Мать сумела частично настоять на своем: всех нас — пятерых мальчиков — записали в пажеский корпус. Правда, победа ее была неполной, только двоих из нас, самых старших, отец действительно отправил в Петербург в пажеский корпус. Но зато хоть за них мать теперь была спокойна: она считала, что это верный путь к блестящей карьере. Меня же и остальных братьев отец отдал в гимназию.
Учились мы в Штутгарте. Отец полагал, что в немецких гимназиях преподавание поставлено основательнее, чем во французских. Вместе с нами в Штутгарт пришлось переехать и матери. В реальной гимназии, куда меня определили сразу в седьмой класс, директором был математик, и основное внимание уделялось точным наукам. Мне приходилось много и упорно работать, чтобы догнать своих соучеников. Немало крови испортила мне латынь, которую в гимназии начинали изучать с четвертого класса. Но я уже умел сидеть за рабочим столом столько, сколько нужно было, чтобы потом не краснеть перед собой и товарищами, и одолел латынь.
Мать недолго пробыла с нами в Штутгарте: ей пришлось по делам уехать в Россию, что-то улаживать и как-то распутывать бесконечные неурядицы с имением.
Переехать в пансионат для иностранцев я и мои братья отказались. Скучный педантизм воспитателей, жизнь по ранжиру и кондуиту, придирки «педелей» к каждому пустяку были нам не по нраву.

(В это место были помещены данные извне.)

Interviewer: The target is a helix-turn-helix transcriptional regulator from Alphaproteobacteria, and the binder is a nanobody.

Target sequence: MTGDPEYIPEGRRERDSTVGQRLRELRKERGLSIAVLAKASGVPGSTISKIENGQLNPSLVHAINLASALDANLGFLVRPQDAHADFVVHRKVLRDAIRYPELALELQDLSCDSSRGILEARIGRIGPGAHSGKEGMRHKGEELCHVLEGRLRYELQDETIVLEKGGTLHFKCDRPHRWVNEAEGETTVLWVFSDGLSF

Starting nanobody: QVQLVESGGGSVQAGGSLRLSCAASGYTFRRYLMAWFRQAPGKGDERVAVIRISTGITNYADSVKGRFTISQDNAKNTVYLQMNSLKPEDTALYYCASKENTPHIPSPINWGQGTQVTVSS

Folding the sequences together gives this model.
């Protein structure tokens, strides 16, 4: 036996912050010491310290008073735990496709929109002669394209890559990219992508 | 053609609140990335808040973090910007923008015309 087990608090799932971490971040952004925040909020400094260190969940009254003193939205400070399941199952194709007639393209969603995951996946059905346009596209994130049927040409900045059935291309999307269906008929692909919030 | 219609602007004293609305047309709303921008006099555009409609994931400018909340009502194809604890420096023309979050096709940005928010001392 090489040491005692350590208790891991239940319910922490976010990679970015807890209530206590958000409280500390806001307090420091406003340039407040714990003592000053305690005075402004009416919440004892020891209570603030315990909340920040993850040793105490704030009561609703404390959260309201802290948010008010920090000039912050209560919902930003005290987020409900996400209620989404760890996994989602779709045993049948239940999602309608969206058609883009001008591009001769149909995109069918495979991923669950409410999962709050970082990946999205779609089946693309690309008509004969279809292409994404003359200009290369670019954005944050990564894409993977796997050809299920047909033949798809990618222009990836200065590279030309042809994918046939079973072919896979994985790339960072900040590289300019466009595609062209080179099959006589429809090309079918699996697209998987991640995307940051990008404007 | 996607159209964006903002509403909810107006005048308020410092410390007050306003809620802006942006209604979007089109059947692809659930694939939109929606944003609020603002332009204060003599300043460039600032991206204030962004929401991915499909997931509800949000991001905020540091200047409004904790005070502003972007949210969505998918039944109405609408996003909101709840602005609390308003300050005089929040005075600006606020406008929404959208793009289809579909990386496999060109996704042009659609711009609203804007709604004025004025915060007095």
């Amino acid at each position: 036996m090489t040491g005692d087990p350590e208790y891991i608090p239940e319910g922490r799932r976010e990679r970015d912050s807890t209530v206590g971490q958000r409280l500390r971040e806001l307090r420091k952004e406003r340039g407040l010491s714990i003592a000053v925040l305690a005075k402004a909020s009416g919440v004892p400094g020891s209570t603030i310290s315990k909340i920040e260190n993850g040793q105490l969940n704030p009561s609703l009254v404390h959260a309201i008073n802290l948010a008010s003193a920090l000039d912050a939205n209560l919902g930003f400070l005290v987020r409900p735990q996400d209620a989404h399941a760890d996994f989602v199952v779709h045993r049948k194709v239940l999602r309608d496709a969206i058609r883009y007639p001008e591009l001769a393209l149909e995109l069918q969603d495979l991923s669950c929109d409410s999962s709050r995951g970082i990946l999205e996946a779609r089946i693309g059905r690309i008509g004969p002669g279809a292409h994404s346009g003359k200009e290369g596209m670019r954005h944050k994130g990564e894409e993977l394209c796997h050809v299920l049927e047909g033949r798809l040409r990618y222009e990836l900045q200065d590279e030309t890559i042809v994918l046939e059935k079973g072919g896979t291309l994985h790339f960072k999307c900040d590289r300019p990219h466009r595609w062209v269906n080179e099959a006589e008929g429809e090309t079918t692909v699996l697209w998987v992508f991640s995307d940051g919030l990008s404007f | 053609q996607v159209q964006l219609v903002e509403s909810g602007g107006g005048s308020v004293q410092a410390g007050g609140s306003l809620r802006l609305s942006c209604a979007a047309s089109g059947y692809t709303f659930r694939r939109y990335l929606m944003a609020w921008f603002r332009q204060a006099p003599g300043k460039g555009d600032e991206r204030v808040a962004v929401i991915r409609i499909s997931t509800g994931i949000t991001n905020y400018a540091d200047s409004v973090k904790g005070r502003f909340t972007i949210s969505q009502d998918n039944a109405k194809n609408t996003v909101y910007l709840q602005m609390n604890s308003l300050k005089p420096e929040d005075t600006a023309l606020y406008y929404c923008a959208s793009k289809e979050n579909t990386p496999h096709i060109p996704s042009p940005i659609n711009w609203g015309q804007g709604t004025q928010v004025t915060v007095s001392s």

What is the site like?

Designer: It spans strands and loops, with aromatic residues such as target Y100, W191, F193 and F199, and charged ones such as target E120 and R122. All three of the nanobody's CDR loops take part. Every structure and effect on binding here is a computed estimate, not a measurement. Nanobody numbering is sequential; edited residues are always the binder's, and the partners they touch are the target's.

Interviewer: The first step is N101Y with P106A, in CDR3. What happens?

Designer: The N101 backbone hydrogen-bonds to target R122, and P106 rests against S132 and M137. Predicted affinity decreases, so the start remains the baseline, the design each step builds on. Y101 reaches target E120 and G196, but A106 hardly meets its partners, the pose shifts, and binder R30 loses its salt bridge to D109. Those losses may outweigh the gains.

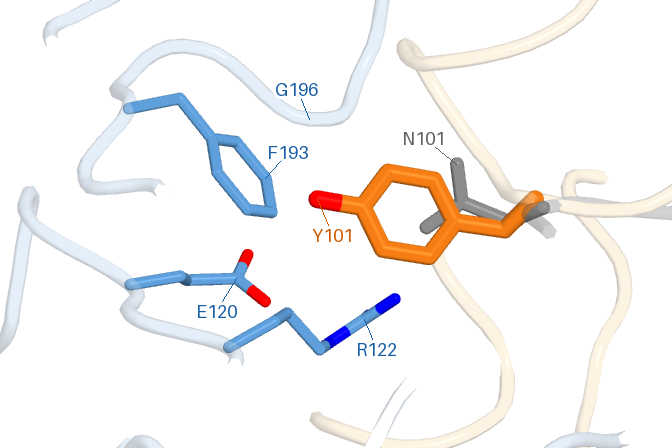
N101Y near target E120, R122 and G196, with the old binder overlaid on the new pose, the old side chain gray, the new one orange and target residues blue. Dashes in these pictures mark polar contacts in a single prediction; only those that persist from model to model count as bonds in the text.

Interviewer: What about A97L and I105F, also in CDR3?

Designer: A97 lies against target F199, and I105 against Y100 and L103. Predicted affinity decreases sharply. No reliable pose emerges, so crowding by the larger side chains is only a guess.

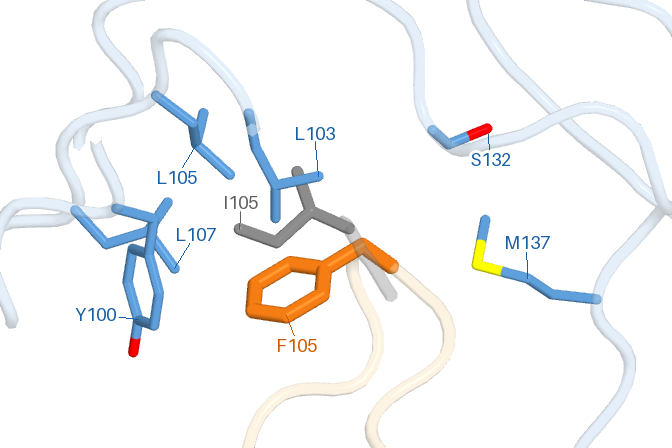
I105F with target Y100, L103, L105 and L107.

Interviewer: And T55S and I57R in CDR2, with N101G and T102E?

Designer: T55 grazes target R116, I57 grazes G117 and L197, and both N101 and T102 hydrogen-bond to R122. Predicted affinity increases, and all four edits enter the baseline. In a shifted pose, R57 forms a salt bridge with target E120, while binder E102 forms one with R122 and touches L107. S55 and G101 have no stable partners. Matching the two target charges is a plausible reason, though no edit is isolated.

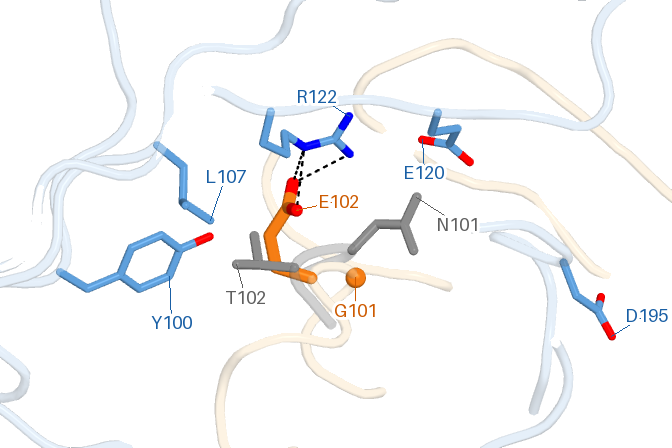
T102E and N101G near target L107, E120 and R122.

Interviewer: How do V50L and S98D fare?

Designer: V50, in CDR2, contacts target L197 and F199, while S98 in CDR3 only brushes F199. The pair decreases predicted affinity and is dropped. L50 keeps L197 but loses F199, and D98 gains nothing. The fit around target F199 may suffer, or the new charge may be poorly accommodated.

Мы предпочитали свободу.
В воскресные дни и в праздник троицы, пешком или на велосипедах, мы забирались в Шварцвальдские леса. Какое это было наслаждение — бродить в горных лесах, устраивать ночевки на каменистом берегу ворчливой речки, раскладывать костер и чувствовать себя независимым, свободным, вольной птицей!
Лежа на спине, лицом к крупным летним звездам, я далеко уносился в мечтах.
Еще год — и прощай школьная скамья! Спасибо отцу за то, что спас меня от карьеры старших братьев. Кем же я стану? Конечно, инженером-строителем, это давно и твердо решено. Отец даже не знает, наверно, что я навсегда запомнил его рассказы об известных русских инженерах, из которых он многих знал лично. Строить, создавать. на радость людям, — что может быть прекраснее и увлекательнее? Мне вспоминались нищие деревушки Белоруссии, где я бывал несколько раз, ее горбатые разбитые дороги, захолустные, бедные города. Ох, как там нужны люди, смелые, энергичные, знающие!